=== EXERCISE BRIEF ===
Beginning at the line that contains "Expert: Predicted binding", reproduce the entries below exactly, ending with the line that contains "User: And N2D+L4M+Q28Y+I40L?". Omit each picture.

[DATA RECORDS — start]

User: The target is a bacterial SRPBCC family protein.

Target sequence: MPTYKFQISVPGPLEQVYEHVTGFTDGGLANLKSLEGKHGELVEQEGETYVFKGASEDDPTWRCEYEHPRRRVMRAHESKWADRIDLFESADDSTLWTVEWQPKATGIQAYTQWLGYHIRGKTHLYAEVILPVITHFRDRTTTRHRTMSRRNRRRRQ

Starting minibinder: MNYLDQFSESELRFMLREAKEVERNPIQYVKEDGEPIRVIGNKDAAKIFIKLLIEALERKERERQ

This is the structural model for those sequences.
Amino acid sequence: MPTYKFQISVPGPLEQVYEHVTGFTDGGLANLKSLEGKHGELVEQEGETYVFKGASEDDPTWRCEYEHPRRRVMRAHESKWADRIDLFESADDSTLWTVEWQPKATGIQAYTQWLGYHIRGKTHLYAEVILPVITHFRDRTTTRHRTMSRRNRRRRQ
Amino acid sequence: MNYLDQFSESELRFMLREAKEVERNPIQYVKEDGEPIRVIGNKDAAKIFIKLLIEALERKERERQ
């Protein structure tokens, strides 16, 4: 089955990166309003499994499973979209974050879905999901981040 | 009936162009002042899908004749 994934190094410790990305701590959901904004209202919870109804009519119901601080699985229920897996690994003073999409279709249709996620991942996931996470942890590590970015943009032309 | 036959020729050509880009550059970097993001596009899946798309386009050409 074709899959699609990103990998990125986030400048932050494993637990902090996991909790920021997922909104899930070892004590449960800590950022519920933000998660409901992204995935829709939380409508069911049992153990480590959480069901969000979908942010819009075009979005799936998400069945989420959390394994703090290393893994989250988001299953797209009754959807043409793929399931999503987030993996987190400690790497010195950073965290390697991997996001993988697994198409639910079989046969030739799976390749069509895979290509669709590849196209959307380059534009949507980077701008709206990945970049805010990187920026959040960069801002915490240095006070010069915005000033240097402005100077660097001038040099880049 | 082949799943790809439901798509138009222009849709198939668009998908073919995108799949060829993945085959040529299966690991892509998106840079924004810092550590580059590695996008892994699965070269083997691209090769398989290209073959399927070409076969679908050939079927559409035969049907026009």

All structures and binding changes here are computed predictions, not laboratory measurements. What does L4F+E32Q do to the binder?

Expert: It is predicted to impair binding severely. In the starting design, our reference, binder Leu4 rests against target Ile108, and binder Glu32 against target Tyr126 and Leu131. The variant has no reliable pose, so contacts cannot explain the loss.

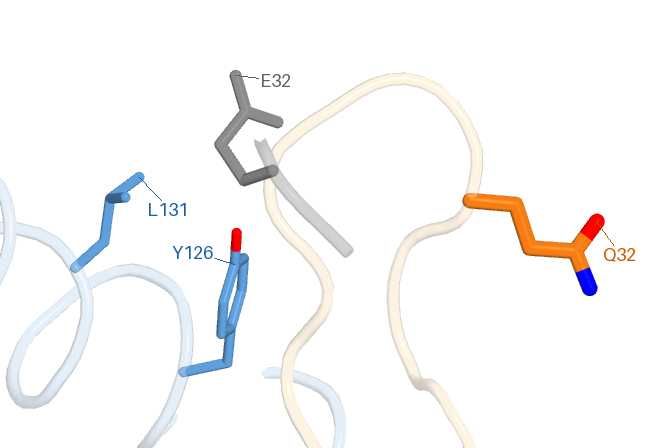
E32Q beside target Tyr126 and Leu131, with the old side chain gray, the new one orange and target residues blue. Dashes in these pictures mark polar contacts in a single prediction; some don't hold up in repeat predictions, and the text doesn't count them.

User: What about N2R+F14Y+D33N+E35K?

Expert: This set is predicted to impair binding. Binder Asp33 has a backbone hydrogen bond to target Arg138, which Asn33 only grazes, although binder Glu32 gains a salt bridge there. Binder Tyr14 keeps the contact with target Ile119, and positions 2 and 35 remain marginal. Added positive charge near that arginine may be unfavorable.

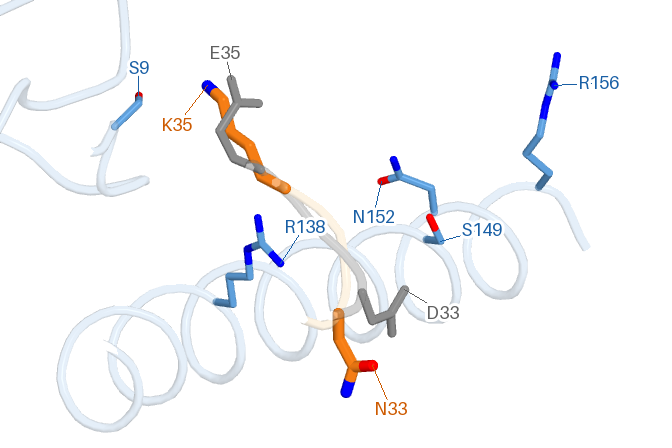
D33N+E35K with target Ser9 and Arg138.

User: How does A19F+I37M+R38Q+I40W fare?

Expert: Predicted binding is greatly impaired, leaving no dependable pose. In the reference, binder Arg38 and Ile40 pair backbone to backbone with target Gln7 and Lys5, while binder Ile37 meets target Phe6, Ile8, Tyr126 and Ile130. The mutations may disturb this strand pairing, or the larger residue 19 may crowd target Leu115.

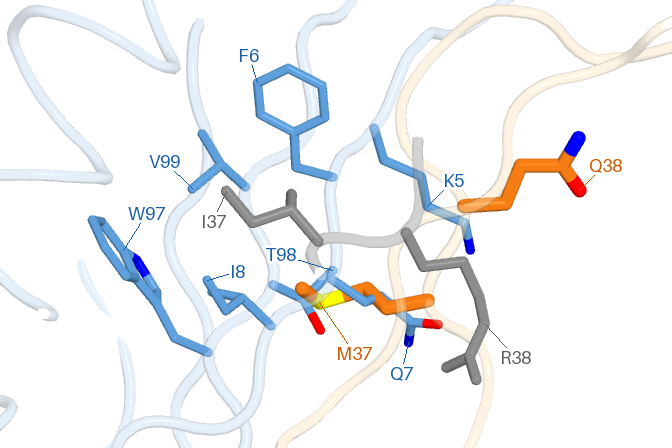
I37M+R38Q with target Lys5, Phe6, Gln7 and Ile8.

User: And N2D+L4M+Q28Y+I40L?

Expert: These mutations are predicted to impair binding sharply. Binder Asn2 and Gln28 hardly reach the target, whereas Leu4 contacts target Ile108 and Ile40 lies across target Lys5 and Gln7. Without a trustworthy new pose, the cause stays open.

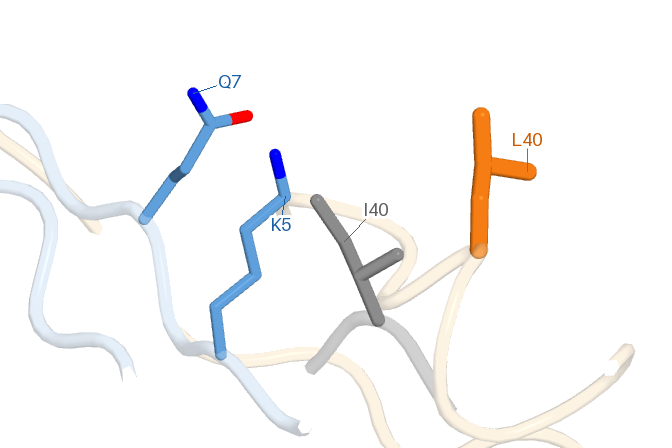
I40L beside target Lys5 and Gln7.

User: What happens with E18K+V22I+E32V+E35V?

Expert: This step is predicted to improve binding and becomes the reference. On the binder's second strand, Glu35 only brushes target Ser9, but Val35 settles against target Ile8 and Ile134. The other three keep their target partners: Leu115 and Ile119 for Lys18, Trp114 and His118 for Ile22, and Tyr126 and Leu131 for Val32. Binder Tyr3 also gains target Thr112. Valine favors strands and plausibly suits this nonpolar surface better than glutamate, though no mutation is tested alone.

[DATA RECORDS — finish]

=== OUTPUT OF THE EXERCISE ===
Expert: Predicted binding is greatly impaired, leaving no dependable pose. In the reference, binder Arg38 and Ile40 pair backbone to backbone with target Gln7 and Lys5, while binder Ile37 meets target Phe6, Ile8, Tyr126 and Ile130. The mutations may disturb this strand pairing, or the larger residue 19 may crowd target Leu115.

I37M+R38Q with target Lys5, Phe6, Gln7 and Ile8.

User: And N2D+L4M+Q28Y+I40L?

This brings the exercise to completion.